Take each line of the listing that has the string "beside" and report it.
Data extracts Block Start
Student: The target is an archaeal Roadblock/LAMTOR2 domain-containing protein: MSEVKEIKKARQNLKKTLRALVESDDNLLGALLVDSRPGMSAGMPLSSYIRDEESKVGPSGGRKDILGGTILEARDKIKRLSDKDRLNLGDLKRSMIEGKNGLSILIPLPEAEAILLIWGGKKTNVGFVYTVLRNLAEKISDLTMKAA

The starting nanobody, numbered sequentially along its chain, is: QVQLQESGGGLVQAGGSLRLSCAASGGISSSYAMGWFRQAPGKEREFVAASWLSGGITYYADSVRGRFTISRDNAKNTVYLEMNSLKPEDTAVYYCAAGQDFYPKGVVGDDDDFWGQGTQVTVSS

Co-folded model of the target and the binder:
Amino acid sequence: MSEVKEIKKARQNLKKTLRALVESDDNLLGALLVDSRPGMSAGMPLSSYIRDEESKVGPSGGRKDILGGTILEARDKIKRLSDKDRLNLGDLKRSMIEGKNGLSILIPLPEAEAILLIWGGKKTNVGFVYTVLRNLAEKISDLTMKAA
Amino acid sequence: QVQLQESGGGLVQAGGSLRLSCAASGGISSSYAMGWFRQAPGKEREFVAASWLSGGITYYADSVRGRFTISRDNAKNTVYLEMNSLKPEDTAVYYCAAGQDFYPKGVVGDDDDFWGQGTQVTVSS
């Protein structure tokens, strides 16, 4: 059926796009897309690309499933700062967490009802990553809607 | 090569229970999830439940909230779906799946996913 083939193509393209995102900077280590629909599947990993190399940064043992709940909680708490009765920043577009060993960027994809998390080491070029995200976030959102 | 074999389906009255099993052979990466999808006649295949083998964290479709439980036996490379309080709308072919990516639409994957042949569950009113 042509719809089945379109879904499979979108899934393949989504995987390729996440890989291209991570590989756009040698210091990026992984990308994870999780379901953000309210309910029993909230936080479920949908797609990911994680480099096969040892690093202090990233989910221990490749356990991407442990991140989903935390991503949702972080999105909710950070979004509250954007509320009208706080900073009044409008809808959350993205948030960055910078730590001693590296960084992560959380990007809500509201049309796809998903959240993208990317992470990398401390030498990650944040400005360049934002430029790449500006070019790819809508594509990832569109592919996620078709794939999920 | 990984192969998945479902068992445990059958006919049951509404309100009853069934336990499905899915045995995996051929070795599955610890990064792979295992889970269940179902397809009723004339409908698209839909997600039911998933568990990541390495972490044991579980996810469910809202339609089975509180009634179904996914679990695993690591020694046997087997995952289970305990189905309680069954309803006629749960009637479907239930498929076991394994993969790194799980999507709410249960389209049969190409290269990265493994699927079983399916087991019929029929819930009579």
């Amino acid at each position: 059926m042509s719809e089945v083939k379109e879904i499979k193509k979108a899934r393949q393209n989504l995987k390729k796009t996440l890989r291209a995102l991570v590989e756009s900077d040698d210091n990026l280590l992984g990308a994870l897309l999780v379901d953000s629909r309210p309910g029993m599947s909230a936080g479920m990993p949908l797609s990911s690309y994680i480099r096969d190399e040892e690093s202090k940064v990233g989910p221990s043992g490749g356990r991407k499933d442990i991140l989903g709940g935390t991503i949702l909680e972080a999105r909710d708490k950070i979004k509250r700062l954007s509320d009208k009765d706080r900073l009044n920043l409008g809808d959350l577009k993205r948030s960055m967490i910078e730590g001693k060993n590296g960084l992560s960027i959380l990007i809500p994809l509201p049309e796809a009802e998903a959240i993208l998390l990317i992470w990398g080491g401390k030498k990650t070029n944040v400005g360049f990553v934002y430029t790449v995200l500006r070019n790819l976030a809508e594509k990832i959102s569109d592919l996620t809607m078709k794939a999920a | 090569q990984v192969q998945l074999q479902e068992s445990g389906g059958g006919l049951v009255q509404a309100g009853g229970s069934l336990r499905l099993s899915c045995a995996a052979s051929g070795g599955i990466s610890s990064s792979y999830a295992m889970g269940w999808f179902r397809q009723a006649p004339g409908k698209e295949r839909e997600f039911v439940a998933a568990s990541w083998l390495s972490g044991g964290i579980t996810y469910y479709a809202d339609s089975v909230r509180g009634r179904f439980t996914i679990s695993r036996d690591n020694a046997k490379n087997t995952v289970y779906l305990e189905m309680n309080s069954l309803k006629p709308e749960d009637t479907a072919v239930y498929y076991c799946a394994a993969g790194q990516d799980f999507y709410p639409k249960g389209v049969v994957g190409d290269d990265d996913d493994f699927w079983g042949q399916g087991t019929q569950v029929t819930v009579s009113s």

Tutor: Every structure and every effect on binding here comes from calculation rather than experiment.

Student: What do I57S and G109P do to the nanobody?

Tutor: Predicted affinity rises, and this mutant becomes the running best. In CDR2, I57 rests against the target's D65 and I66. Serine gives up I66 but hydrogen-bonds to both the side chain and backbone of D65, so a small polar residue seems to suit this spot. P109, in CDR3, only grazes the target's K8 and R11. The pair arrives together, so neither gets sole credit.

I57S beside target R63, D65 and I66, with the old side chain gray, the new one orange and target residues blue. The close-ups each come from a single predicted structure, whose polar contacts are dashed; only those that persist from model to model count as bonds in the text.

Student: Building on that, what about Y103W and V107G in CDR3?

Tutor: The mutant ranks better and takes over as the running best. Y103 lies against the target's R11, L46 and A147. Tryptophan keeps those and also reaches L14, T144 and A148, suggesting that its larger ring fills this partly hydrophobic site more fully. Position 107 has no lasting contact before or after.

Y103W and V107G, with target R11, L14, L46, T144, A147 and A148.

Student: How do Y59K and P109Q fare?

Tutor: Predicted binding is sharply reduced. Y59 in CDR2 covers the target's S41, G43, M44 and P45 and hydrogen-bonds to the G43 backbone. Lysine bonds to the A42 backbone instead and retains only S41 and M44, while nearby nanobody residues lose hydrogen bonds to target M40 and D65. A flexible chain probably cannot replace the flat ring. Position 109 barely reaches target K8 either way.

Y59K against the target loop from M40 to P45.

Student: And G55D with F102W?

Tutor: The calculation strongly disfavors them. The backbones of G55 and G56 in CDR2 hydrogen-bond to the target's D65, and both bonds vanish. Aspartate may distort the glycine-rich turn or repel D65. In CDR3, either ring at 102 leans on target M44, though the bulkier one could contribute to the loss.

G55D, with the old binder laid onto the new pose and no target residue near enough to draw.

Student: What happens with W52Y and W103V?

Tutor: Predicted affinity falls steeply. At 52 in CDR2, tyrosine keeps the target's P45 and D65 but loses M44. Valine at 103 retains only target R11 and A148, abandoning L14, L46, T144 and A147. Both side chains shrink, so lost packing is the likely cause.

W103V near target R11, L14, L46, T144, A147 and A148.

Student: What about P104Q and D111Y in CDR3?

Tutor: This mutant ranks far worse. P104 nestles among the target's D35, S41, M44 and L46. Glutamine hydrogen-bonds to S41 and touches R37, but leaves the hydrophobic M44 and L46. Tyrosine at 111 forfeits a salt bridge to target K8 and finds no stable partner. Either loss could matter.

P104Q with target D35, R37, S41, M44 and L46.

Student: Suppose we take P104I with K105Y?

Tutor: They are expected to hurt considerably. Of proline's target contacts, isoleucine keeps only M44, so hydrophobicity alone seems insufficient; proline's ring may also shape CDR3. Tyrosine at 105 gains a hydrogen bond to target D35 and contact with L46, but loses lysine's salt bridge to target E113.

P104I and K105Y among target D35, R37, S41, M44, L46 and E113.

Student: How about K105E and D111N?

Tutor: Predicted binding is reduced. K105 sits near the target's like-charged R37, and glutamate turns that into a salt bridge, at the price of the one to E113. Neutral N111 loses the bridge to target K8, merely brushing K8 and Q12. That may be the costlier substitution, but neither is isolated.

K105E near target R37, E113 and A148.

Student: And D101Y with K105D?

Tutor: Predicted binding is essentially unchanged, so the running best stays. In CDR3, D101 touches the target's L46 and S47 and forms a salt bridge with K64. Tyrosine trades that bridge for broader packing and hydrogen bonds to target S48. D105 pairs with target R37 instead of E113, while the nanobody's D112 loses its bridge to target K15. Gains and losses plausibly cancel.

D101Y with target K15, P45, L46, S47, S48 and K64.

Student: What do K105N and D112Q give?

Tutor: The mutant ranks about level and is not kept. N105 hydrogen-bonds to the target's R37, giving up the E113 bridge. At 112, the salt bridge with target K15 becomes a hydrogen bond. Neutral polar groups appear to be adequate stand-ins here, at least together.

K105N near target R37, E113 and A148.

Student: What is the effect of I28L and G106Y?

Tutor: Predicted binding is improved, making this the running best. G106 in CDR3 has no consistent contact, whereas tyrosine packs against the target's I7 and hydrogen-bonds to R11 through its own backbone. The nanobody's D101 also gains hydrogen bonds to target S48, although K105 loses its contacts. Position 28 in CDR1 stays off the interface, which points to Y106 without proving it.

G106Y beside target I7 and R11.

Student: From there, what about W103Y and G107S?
Data extracts Block End
Answer to this exercise
I57S beside target R63, D65 and I66, with the old side chain gray, the new one orange and target residues blue. The close-ups each come from a single predicted structure, whose polar contacts are dashed; only those that persist from model to model count as bonds in the text.
G106Y beside target I7 and R11.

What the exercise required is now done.